■ Task objective
Every picture is to be removed, and all the data is to be copied exactly.

■ Supplied material
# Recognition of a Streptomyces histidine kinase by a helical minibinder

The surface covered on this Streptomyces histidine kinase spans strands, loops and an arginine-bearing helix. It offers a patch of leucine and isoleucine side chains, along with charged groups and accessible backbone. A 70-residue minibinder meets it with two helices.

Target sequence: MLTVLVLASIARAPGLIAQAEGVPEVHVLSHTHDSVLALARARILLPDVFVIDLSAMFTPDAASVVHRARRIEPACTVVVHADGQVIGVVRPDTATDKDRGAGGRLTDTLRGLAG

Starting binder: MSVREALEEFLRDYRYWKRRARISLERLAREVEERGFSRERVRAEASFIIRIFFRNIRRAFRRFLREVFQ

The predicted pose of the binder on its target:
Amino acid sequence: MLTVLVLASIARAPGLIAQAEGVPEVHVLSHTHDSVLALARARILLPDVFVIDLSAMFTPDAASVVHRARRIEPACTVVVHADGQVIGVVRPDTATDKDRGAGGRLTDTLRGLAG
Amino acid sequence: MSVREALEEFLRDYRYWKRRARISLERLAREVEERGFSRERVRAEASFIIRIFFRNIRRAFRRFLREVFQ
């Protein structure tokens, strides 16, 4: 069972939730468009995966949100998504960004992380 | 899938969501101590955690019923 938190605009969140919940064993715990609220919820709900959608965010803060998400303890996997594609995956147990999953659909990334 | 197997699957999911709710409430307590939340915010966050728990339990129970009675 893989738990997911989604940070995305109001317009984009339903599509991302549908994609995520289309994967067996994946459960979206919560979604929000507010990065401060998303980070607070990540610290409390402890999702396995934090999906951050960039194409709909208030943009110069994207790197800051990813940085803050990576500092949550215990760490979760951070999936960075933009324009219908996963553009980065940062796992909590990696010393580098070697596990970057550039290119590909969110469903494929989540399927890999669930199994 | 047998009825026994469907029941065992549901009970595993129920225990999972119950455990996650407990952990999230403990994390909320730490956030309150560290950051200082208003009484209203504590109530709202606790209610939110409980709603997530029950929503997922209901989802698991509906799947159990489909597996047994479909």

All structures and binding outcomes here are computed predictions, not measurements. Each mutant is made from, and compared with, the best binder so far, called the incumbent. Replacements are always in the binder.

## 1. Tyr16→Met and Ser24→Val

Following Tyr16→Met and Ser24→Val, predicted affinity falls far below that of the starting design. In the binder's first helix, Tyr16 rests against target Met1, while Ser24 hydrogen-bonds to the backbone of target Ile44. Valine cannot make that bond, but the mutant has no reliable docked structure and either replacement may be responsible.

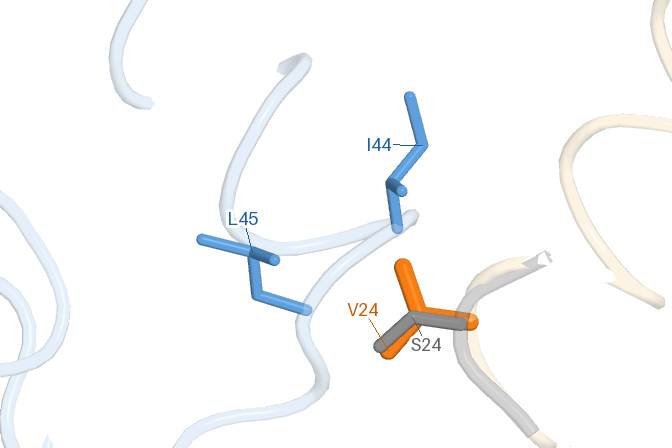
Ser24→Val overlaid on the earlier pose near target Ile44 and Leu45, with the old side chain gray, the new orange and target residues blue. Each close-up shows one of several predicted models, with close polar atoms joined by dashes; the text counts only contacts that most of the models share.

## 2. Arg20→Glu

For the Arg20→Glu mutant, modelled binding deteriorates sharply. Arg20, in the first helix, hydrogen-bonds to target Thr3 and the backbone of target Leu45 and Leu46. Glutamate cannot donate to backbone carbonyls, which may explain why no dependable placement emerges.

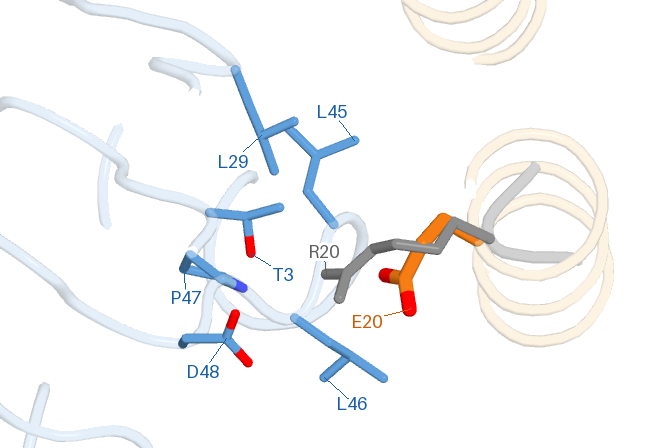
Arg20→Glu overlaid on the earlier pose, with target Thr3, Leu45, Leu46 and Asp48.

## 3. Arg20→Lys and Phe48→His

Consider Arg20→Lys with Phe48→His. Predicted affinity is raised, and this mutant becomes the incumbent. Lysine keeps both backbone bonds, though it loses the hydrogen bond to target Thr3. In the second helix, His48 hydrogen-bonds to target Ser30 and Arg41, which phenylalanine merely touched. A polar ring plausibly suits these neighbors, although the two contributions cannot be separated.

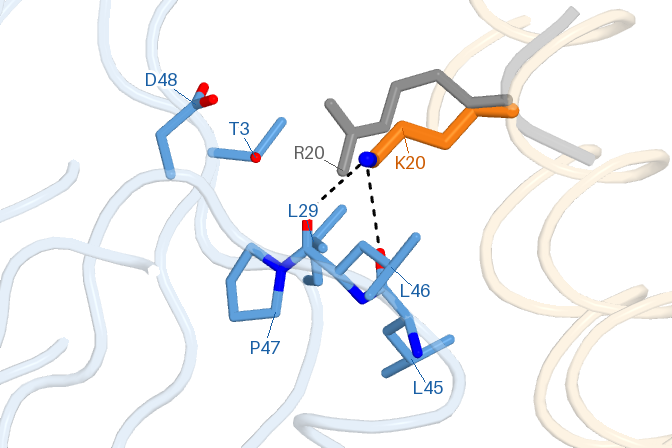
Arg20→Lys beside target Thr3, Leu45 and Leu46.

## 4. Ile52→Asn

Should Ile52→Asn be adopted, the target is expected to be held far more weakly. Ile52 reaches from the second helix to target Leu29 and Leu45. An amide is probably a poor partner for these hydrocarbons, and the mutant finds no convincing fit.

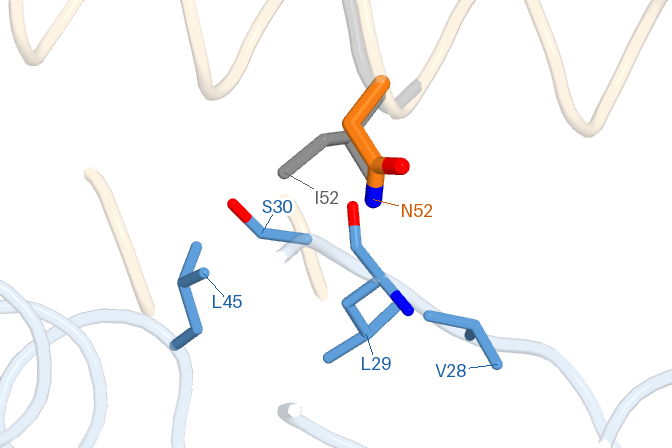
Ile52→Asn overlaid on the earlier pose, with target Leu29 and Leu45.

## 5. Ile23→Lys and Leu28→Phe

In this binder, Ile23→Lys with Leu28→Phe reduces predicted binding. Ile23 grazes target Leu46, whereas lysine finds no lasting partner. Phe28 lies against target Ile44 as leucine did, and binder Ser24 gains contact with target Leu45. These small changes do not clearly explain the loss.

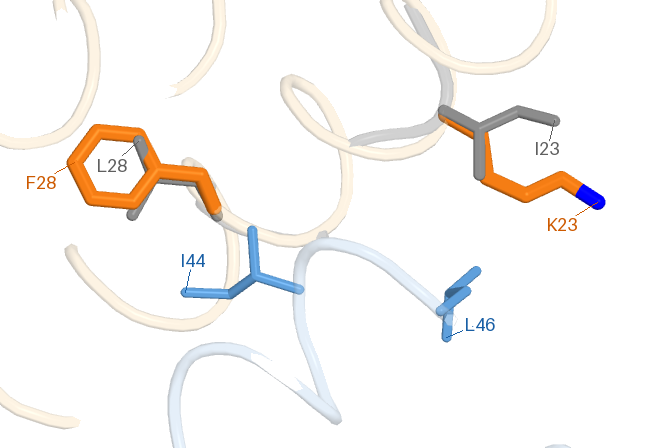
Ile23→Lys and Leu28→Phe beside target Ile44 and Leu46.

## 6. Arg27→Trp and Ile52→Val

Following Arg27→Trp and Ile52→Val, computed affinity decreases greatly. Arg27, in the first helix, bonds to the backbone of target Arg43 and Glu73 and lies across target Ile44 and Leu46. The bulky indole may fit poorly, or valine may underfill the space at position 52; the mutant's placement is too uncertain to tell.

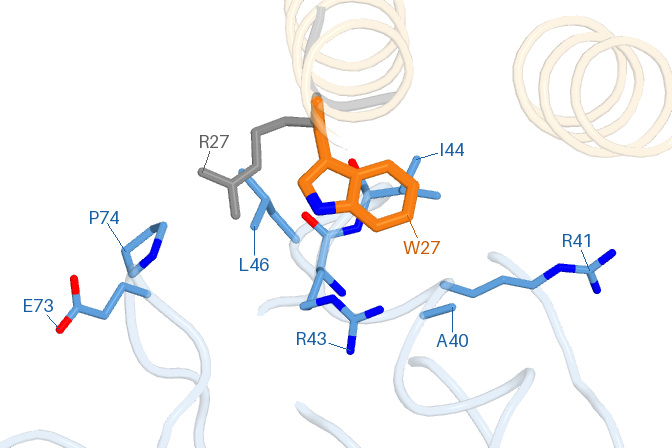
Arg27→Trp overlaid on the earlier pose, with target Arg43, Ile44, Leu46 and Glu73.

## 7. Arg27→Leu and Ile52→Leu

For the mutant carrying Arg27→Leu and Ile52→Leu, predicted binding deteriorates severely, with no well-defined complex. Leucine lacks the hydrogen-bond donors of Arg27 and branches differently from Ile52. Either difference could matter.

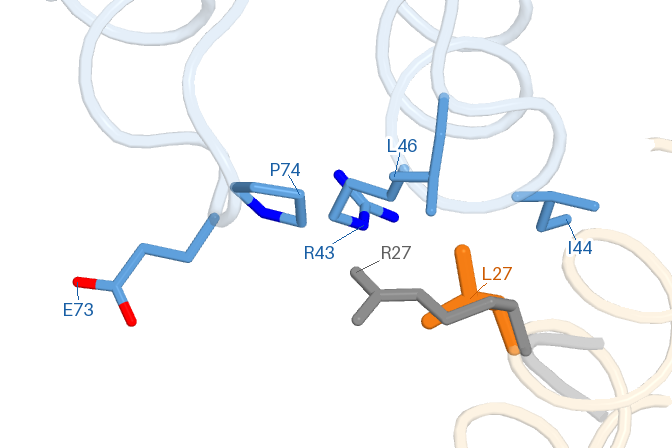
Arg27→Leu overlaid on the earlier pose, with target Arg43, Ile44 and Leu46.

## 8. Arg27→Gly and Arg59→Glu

■ Result for this task
# Recognition of a Streptomyces histidine kinase by a helical minibinder

The surface covered on this Streptomyces histidine kinase spans strands, loops and an arginine-bearing helix. It offers a patch of leucine and isoleucine side chains, along with charged groups and accessible backbone. A 70-residue minibinder meets it with two helices.

Target sequence: MLTVLVLASIARAPGLIAQAEGVPEVHVLSHTHDSVLALARARILLPDVFVIDLSAMFTPDAASVVHRARRIEPACTVVVHADGQVIGVVRPDTATDKDRGAGGRLTDTLRGLAG

Starting binder: MSVREALEEFLRDYRYWKRRARISLERLAREVEERGFSRERVRAEASFIIRIFFRNIRRAFRRFLREVFQ

The predicted pose of the binder on its target:
Amino acid sequence: MLTVLVLASIARAPGLIAQAEGVPEVHVLSHTHDSVLALARARILLPDVFVIDLSAMFTPDAASVVHRARRIEPACTVVVHADGQVIGVVRPDTATDKDRGAGGRLTDTLRGLAG
Amino acid sequence: MSVREALEEFLRDYRYWKRRARISLERLAREVEERGFSRERVRAEASFIIRIFFRNIRRAFRRFLREVFQ
């Protein structure tokens, strides 16, 4: 069972939730468009995966949100998504960004992380 | 899938969501101590955690019923 938190605009969140919940064993715990609220919820709900959608965010803060998400303890996997594609995956147990999953659909990334 | 197997699957999911709710409430307590939340915010966050728990339990129970009675 893989738990997911989604940070995305109001317009984009339903599509991302549908994609995520289309994967067996994946459960979206919560979604929000507010990065401060998303980070607070990540610290409390402890999702396995934090999906951050960039194409709909208030943009110069994207790197800051990813940085803050990576500092949550215990760490979760951070999936960075933009324009219908996963553009980065940062796992909590990696010393580098070697596990970057550039290119590909969110469903494929989540399927890999669930199994 | 047998009825026994469907029941065992549901009970595993129920225990999972119950455990996650407990952990999230403990994390909320730490956030309150560290950051200082208003009484209203504590109530709202606790209610939110409980709603997530029950929503997922209901989802698991509906799947159990489909597996047994479909």

All structures and binding outcomes here are computed predictions, not measurements. Each mutant is made from, and compared with, the best binder so far, called the incumbent. Replacements are always in the binder.

## 1. Tyr16→Met and Ser24→Val

Following Tyr16→Met and Ser24→Val, predicted affinity falls far below that of the starting design. In the binder's first helix, Tyr16 rests against target Met1, while Ser24 hydrogen-bonds to the backbone of target Ile44. Valine cannot make that bond, but the mutant has no reliable docked structure and either replacement may be responsible.

Ser24→Val overlaid on the earlier pose near target Ile44 and Leu45, with the old side chain gray, the new orange and target residues blue. Each close-up shows one of several predicted models, with close polar atoms joined by dashes; the text counts only contacts that most of the models share.

## 2. Arg20→Glu

For the Arg20→Glu mutant, modelled binding deteriorates sharply. Arg20, in the first helix, hydrogen-bonds to target Thr3 and the backbone of target Leu45 and Leu46. Glutamate cannot donate to backbone carbonyls, which may explain why no dependable placement emerges.

Arg20→Glu overlaid on the earlier pose, with target Thr3, Leu45, Leu46 and Asp48.

## 3. Arg20→Lys and Phe48→His

Consider Arg20→Lys with Phe48→His. Predicted affinity is raised, and this mutant becomes the incumbent. Lysine keeps both backbone bonds, though it loses the hydrogen bond to target Thr3. In the second helix, His48 hydrogen-bonds to target Ser30 and Arg41, which phenylalanine merely touched. A polar ring plausibly suits these neighbors, although the two contributions cannot be separated.

Arg20→Lys beside target Thr3, Leu45 and Leu46.

## 4. Ile52→Asn

Should Ile52→Asn be adopted, the target is expected to be held far more weakly. Ile52 reaches from the second helix to target Leu29 and Leu45. An amide is probably a poor partner for these hydrocarbons, and the mutant finds no convincing fit.

Ile52→Asn overlaid on the earlier pose, with target Leu29 and Leu45.

## 5. Ile23→Lys and Leu28→Phe

In this binder, Ile23→Lys with Leu28→Phe reduces predicted binding. Ile23 grazes target Leu46, whereas lysine finds no lasting partner. Phe28 lies against target Ile44 as leucine did, and binder Ser24 gains contact with target Leu45. These small changes do not clearly explain the loss.

Ile23→Lys and Leu28→Phe beside target Ile44 and Leu46.

## 6. Arg27→Trp and Ile52→Val

Following Arg27→Trp and Ile52→Val, computed affinity decreases greatly. Arg27, in the first helix, bonds to the backbone of target Arg43 and Glu73 and lies across target Ile44 and Leu46. The bulky indole may fit poorly, or valine may underfill the space at position 52; the mutant's placement is too uncertain to tell.

Arg27→Trp overlaid on the earlier pose, with target Arg43, Ile44, Leu46 and Glu73.

## 7. Arg27→Leu and Ile52→Leu

For the mutant carrying Arg27→Leu and Ile52→Leu, predicted binding deteriorates severely, with no well-defined complex. Leucine lacks the hydrogen-bond donors of Arg27 and branches differently from Ile52. Either difference could matter.

Arg27→Leu overlaid on the earlier pose, with target Arg43, Ile44 and Leu46.

## 8. Arg27→Gly and Arg59→Glu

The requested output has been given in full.